白皇后当然不能跳进来,她只是将她的主程序“寄居”到了手机中,借用这样的方式跟着林宁出了门。目暮警部所说的案发现场距离林宁家总共有二十分钟的路程,也就是等林宁来到案发现场时,距离目暮警部给她打电话,就仅仅过了二十几分钟。
目暮警部:“!!”
林宁:“嗯?”
目暮警部颤抖手指着林宁:“这是什么?”
“我的狗。您的认知系统出现障碍了吗,目暮警部?”
目暮警部还是不能接受:“你为什么会养狗?”
林宁回道:“狗是人类最好的朋友,而且它不会说人话。”
猪笼草趴在林宁肩膀上,做乖巧状。
目暮警部:“…………”
林宁转向了拿着记录本站在旁边的高木刑事,“晚上好,高木刑事。”
“晚上好。”高木刑事注意到林宁看向了他手中的记录本,便翻开到他今天记录的第一页道:“是这样的,在七点多时和被害人柴田四郎有约的邻居,吉川昌仁吉川先生按照约定来到柴田先生家门外,按响了门铃后没有人应,吉川先生认为柴田先生在睡觉,就转动了门把手,发现没有锁后,就直接开门进来,找正在睡觉的柴田先生。接着柴田先生的太太恭子刚好从外面回来,刚进来就听到了吉川先生的喊叫声,来到客厅后一看,发现柴田先生头破血流,倒在地板上。”
林宁微微点头,接过刑侦人员递过来的橡胶手套带上,跟着走了进来。死者柴田四郎和其太太柴田恭子并没有孩子,住在高层公寓中,按理说家境还可以,然而等到林宁走进来一看,却发现客厅中尽管有不少DVD,却没有DVD播放器,而且家庭音响也少了一部分,电视柜中也有一半是空的。再看柴田恭子,她的衣服都是品牌衣服,但是整体打扮却很素净,全身上下除了结婚戒指外,并没有其他首饰。

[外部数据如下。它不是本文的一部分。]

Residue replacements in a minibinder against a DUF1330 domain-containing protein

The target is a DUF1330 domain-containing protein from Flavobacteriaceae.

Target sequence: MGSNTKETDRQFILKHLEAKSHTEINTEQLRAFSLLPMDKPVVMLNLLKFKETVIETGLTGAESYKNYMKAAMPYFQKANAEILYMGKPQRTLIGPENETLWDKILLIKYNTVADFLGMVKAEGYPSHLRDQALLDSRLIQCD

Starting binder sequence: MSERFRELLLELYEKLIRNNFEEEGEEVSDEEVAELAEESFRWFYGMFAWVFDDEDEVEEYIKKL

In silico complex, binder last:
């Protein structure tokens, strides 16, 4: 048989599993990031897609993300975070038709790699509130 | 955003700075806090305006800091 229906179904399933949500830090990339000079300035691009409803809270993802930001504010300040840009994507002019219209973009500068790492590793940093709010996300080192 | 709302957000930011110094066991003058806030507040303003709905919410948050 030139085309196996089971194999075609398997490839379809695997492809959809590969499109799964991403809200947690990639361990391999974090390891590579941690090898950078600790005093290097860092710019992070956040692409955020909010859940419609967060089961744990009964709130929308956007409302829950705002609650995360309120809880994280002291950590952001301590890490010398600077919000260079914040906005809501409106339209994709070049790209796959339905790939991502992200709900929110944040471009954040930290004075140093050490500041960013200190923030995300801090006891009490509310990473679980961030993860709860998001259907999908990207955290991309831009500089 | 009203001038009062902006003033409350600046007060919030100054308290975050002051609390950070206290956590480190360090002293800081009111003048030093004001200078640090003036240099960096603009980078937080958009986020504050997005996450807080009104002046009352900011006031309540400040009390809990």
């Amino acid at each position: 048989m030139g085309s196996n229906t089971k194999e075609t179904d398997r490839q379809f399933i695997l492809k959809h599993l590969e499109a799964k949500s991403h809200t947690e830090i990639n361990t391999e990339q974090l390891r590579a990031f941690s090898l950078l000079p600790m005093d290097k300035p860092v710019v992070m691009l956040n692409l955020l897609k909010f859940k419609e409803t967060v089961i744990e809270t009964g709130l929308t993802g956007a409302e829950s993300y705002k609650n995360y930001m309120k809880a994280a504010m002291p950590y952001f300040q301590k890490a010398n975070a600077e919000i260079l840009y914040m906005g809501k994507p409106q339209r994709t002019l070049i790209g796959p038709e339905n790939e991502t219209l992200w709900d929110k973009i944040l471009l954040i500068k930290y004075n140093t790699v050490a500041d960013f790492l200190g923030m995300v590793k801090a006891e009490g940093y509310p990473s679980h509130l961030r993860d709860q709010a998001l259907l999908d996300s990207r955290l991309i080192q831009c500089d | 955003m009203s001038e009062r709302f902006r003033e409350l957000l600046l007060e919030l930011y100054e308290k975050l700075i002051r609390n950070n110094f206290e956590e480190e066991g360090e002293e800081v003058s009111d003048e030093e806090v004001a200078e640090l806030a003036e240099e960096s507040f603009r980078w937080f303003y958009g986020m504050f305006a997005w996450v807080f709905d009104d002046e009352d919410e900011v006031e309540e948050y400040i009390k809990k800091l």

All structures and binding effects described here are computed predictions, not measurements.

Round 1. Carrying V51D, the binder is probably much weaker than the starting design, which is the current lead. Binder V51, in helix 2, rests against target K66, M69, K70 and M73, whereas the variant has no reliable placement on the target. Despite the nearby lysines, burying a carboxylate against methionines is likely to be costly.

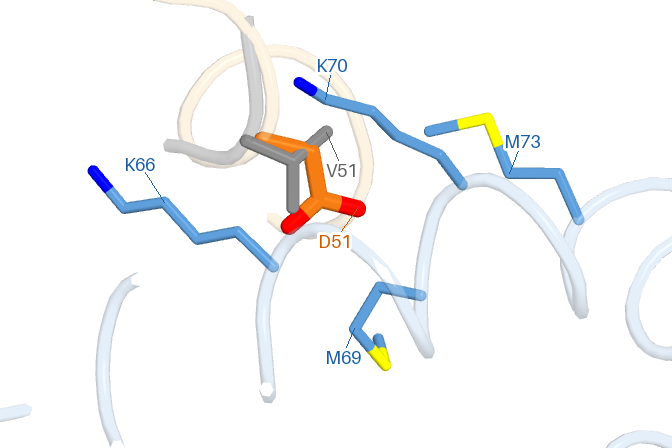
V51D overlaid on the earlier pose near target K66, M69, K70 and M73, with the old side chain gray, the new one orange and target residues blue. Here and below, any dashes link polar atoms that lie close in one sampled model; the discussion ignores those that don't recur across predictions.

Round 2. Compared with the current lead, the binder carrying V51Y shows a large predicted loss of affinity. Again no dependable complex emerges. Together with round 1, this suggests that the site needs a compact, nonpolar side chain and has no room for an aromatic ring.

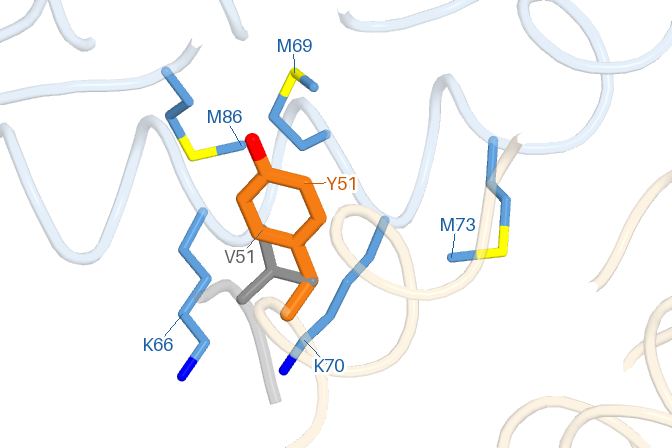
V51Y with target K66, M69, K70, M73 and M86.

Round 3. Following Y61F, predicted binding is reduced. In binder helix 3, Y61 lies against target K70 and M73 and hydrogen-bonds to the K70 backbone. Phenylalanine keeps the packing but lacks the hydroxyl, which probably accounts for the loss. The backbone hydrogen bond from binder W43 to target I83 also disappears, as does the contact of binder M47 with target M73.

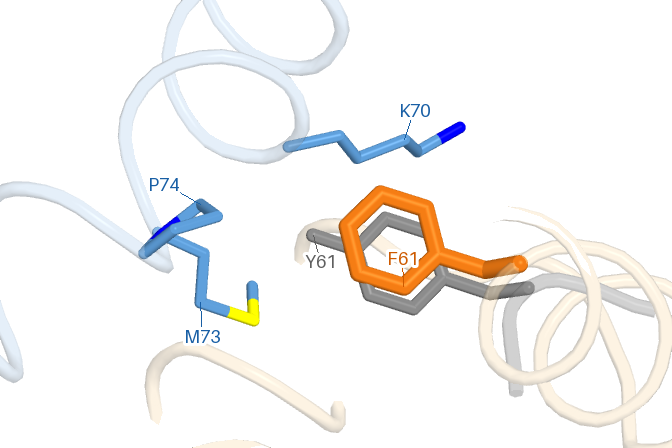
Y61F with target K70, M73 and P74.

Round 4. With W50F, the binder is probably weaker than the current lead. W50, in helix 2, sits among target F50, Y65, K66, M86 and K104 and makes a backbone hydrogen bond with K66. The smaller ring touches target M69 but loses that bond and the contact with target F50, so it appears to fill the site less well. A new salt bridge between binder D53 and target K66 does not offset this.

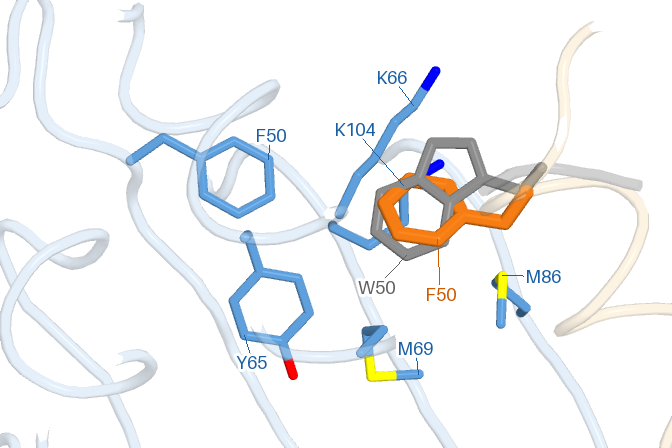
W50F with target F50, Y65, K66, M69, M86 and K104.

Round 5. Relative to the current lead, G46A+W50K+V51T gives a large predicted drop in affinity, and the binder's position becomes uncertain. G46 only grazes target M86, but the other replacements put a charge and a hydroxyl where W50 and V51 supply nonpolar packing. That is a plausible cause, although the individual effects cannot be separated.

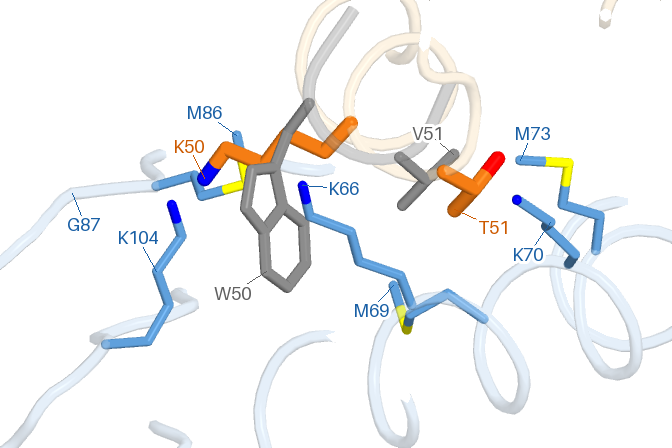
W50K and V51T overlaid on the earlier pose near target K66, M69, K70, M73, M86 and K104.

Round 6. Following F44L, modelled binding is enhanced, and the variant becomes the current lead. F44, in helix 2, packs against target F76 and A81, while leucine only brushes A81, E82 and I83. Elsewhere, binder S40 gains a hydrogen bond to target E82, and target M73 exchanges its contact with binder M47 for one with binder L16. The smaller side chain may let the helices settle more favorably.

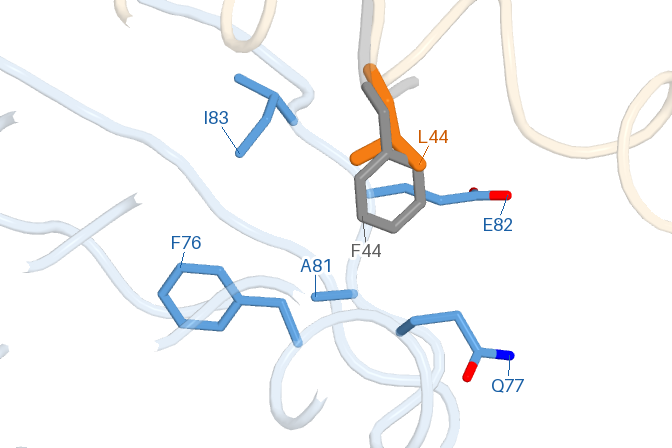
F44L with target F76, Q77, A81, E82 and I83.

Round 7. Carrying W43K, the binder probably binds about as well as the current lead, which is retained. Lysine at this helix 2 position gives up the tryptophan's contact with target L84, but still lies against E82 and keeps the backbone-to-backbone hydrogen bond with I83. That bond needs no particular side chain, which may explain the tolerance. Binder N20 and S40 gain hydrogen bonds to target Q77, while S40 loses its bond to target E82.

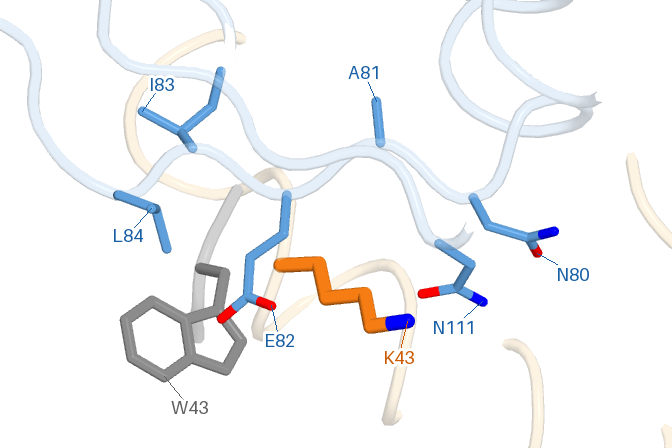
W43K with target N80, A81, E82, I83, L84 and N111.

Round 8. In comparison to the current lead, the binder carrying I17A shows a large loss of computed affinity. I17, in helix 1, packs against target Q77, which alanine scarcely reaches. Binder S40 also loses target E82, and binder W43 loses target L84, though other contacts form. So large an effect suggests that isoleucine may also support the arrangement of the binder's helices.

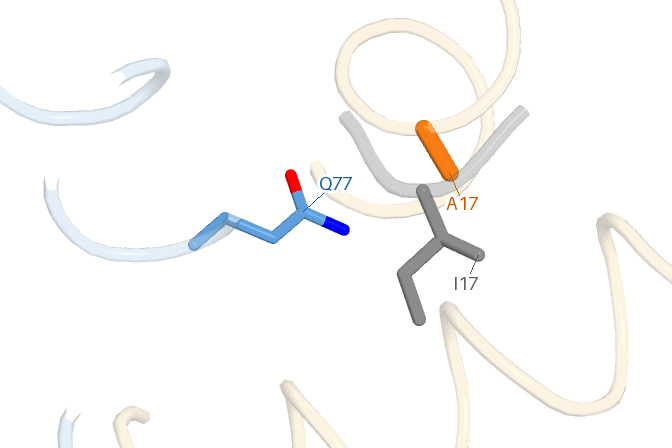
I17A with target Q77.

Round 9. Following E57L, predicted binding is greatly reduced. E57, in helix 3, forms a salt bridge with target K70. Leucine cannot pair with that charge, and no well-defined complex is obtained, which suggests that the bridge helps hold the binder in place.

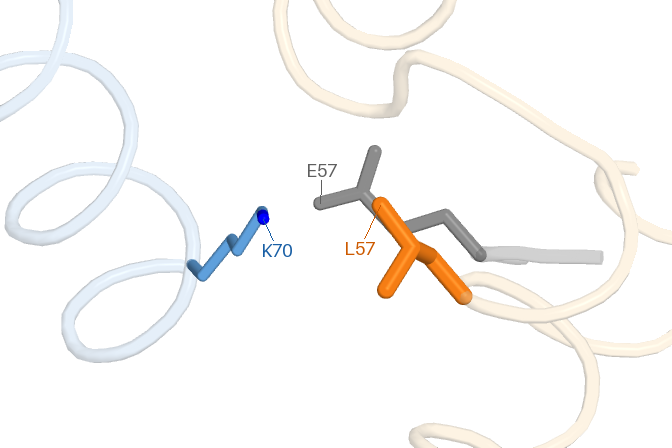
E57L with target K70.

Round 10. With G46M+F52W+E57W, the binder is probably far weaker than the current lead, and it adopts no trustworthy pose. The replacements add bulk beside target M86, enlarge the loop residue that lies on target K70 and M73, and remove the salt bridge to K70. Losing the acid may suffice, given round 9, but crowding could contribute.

林宁扫了一眼后,将这一点记在心中,就将注意力放到了尸体上。被害人柴田四郎躺在客厅的地板上,看他的躺向,是从厨房的方向朝着客厅的,头部有钝器伤。随着刑侦人员而来的法医看了眼林宁,吞了吞口水才说道:“死亡时间应该是在今天凌晨到早上这段时间的,死因从表面上看是头部遭受了重创。”
林宁蹲下身来,跟着补充了句:“是钝器伤。”
法医君:“是,是钝器伤。”
目暮警部一直盯着趴在林宁肩膀上当自己是装饰品的猪笼草看,都没仔细听他们在说什么,直到高木刑事小声提醒了他一句,目暮警部才回过神来。他不再看林宁和她的狗,而是在高木刑事的再提醒下,转过来问死者的妻子柴田恭子和第一个发现尸体的邻居吉川昌仁:“你们这段时间都在哪儿?”